**HOW TO COMPLETE THIS TASK:** Identify each line below that contains the word "nearby", and copy it out.

Data entries
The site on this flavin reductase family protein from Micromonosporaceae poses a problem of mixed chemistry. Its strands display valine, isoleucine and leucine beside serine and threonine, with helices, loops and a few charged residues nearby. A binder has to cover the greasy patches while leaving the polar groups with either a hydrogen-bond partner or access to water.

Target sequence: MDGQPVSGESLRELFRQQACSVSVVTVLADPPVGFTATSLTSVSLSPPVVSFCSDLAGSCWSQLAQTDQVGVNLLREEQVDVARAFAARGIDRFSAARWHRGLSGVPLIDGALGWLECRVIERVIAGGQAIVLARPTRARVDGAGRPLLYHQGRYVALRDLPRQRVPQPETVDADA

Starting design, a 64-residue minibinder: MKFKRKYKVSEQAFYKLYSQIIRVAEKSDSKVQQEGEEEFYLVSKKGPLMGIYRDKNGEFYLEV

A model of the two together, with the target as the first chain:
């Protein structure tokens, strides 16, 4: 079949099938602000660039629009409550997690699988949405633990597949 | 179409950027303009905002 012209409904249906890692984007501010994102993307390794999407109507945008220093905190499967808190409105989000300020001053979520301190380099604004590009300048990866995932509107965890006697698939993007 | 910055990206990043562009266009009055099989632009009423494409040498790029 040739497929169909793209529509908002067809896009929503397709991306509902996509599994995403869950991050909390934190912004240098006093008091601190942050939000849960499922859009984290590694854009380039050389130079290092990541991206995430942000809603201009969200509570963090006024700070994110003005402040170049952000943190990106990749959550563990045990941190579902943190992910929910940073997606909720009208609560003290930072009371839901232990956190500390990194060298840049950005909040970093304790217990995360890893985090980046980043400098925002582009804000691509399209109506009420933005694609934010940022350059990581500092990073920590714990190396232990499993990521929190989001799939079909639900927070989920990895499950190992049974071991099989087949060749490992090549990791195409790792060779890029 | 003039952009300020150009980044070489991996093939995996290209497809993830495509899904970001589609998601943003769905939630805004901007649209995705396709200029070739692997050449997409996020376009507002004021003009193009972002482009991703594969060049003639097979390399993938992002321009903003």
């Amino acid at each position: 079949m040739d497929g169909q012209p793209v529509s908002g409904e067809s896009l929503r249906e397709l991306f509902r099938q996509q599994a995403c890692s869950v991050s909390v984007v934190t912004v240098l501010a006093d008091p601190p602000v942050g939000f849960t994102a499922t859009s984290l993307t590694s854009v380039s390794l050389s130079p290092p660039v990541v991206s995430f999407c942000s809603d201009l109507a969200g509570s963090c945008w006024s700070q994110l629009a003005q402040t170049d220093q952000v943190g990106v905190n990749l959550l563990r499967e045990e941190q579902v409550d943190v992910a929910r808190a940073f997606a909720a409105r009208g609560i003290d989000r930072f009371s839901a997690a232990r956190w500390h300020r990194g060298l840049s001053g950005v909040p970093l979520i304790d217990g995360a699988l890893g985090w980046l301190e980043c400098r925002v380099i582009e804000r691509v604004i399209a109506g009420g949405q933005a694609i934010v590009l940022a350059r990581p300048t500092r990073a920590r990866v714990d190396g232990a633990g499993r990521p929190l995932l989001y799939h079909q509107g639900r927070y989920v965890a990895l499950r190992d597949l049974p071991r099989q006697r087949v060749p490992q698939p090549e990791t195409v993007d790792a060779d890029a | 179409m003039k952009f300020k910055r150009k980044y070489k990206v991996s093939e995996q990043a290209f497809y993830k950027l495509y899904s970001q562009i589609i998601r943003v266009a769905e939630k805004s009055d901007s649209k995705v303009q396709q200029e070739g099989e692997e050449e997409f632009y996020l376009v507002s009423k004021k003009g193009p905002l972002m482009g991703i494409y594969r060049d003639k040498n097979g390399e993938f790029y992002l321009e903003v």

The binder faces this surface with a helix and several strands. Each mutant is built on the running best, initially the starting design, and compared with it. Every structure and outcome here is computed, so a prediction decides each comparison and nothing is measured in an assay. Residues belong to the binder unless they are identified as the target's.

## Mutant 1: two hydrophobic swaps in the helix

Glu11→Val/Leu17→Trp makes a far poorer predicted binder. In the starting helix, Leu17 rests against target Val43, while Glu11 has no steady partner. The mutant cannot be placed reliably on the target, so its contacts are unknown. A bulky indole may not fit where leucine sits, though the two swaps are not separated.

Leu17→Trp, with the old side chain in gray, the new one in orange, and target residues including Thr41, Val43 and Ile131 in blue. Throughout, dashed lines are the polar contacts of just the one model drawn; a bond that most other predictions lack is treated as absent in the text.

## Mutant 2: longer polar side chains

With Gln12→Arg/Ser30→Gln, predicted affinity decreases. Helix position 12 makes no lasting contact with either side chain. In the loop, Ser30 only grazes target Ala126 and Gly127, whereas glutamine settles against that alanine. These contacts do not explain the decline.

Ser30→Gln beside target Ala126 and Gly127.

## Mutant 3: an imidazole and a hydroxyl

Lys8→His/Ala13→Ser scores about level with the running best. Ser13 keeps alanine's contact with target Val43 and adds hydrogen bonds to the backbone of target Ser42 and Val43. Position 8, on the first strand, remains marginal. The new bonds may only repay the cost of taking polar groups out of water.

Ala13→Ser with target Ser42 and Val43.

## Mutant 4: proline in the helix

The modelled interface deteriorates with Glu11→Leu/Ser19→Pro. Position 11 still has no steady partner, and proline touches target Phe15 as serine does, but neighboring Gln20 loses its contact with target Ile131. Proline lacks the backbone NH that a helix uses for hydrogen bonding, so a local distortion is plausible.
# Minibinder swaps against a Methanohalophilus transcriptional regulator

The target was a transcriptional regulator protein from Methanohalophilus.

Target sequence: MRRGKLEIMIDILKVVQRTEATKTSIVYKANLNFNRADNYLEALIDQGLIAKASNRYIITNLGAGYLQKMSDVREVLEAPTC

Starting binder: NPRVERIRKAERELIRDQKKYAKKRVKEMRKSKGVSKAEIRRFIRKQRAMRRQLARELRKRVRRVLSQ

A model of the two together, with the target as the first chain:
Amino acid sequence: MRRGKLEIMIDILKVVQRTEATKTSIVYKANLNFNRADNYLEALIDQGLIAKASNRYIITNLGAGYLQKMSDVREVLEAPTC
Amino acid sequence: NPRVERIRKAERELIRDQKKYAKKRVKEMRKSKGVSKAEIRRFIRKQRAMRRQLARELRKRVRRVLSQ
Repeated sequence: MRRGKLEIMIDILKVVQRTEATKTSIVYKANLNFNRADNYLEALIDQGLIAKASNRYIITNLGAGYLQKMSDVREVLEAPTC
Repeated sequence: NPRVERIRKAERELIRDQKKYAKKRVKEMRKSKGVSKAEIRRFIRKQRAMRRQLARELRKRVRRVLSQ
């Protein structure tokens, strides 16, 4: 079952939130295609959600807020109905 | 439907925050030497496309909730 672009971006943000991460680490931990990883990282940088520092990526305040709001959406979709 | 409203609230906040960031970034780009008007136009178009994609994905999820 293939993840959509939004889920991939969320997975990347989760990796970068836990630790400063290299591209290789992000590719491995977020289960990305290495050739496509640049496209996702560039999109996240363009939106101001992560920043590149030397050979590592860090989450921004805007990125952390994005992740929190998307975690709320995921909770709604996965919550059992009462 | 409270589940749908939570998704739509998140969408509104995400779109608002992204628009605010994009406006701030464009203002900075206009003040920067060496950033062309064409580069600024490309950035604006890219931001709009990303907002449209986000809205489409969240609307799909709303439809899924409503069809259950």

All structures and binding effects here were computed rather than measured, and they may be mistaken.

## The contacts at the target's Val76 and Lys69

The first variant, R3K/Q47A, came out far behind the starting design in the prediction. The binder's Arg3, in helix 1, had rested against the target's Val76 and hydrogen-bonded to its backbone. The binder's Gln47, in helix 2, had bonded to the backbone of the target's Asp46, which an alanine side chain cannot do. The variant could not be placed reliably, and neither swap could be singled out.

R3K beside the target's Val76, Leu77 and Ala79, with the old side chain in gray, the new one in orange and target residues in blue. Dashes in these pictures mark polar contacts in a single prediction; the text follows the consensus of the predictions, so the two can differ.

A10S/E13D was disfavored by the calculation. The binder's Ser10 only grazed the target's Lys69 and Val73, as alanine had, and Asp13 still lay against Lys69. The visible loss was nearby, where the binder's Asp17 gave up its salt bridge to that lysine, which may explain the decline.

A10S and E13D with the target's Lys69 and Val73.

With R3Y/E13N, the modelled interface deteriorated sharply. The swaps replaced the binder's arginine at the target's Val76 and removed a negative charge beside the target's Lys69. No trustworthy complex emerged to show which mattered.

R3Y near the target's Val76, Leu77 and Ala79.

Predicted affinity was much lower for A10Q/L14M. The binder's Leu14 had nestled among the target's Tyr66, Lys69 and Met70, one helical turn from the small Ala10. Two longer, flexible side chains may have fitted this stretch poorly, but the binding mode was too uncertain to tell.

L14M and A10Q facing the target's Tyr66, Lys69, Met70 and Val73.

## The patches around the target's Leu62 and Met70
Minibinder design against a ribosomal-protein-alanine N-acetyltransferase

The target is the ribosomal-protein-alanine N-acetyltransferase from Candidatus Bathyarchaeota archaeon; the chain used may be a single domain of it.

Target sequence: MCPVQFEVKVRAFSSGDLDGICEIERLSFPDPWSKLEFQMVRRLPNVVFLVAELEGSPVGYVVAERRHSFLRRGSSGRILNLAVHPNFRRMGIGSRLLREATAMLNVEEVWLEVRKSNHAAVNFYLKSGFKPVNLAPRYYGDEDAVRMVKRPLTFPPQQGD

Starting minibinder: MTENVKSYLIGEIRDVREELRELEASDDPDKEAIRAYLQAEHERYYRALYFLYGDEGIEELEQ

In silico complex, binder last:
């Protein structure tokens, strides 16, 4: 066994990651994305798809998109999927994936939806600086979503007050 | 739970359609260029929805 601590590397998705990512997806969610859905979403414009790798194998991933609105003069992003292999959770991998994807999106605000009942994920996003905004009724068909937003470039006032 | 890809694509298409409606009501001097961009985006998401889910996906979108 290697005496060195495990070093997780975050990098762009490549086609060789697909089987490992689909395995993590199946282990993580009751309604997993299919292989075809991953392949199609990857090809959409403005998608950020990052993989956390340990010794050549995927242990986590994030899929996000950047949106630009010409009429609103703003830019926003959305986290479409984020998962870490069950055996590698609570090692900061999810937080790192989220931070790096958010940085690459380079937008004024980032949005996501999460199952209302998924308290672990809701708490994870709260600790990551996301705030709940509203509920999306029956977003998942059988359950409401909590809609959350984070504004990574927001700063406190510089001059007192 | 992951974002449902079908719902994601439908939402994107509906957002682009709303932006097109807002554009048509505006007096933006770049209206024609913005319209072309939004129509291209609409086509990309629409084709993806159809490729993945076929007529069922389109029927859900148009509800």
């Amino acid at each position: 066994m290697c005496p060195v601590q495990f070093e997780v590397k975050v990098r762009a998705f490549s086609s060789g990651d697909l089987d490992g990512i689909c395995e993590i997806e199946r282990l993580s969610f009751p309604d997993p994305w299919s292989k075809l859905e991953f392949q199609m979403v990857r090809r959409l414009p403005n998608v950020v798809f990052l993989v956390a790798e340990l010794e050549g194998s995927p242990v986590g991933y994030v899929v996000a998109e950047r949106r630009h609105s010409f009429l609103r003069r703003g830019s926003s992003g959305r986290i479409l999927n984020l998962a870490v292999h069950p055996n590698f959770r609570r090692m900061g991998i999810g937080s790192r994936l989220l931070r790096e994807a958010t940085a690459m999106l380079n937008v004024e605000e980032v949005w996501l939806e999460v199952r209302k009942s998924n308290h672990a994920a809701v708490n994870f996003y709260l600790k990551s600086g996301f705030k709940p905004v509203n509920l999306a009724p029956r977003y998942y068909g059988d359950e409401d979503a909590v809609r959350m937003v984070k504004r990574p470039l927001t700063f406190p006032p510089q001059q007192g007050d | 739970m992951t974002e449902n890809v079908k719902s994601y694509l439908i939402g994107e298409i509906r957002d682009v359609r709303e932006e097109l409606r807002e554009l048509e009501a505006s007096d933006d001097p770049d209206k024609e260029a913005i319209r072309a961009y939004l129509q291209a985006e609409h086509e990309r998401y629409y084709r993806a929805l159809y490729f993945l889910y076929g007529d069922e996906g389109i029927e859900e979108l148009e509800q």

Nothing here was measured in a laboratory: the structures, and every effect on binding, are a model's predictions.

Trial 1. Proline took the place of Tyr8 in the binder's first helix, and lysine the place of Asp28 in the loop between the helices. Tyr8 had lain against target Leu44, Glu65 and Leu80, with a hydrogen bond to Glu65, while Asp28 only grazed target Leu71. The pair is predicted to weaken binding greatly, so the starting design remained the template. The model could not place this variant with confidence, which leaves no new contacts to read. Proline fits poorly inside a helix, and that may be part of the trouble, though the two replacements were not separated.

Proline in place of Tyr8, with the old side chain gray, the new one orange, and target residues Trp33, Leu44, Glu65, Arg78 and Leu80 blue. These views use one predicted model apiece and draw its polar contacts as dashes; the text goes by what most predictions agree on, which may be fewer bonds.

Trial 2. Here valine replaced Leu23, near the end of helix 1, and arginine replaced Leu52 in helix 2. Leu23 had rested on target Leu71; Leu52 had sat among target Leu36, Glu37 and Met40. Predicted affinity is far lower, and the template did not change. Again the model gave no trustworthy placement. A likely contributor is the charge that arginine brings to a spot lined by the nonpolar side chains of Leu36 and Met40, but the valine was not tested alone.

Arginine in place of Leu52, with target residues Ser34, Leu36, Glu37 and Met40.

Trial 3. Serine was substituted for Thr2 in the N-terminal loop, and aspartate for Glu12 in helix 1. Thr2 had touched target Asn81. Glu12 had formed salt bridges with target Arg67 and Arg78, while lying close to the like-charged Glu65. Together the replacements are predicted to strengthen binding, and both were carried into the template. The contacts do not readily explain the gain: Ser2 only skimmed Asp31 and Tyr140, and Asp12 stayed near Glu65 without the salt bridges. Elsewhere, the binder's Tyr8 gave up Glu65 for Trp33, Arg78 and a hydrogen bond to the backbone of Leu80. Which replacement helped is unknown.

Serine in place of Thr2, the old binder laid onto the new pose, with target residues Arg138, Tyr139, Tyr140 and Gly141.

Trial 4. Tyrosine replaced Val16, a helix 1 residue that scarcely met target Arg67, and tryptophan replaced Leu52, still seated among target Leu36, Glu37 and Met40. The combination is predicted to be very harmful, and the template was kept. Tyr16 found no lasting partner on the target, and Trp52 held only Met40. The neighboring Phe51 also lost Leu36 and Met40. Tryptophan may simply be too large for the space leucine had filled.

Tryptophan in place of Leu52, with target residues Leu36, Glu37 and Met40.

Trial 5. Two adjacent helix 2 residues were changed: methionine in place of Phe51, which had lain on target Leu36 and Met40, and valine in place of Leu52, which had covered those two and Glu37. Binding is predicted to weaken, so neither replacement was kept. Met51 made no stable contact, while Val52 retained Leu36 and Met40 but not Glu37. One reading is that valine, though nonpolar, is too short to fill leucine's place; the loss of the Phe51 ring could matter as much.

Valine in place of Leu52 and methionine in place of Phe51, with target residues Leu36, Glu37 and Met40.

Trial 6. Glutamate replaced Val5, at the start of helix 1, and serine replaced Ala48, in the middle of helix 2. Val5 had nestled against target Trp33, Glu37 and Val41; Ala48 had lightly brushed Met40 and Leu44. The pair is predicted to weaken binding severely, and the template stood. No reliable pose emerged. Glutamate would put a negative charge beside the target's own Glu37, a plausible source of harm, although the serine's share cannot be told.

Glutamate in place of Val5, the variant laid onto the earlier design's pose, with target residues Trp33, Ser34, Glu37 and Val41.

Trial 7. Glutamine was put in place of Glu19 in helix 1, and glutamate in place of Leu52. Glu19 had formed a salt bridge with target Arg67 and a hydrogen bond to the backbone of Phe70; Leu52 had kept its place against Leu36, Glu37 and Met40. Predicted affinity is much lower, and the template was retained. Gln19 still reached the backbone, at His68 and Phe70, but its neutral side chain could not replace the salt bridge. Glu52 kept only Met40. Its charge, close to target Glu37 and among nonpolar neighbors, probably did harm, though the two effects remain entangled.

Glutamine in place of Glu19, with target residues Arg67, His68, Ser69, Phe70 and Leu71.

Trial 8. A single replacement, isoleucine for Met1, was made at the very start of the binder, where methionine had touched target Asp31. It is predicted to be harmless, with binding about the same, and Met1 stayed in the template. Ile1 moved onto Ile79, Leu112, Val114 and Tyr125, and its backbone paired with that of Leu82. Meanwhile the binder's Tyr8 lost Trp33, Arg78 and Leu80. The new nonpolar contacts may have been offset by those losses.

**WRITTEN RESPONSE:**
The site on this flavin reductase family protein from Micromonosporaceae poses a problem of mixed chemistry. Its strands display valine, isoleucine and leucine beside serine and threonine, with helices, loops and a few charged residues nearby. A binder has to cover the greasy patches while leaving the polar groups with either a hydrogen-bond partner or access to water.
A10S/E13D was disfavored by the calculation. The binder's Ser10 only grazed the target's Lys69 and Val73, as alanine had, and Asp13 still lay against Lys69. The visible loss was nearby, where the binder's Asp17 gave up its salt bridge to that lysine, which may explain the decline.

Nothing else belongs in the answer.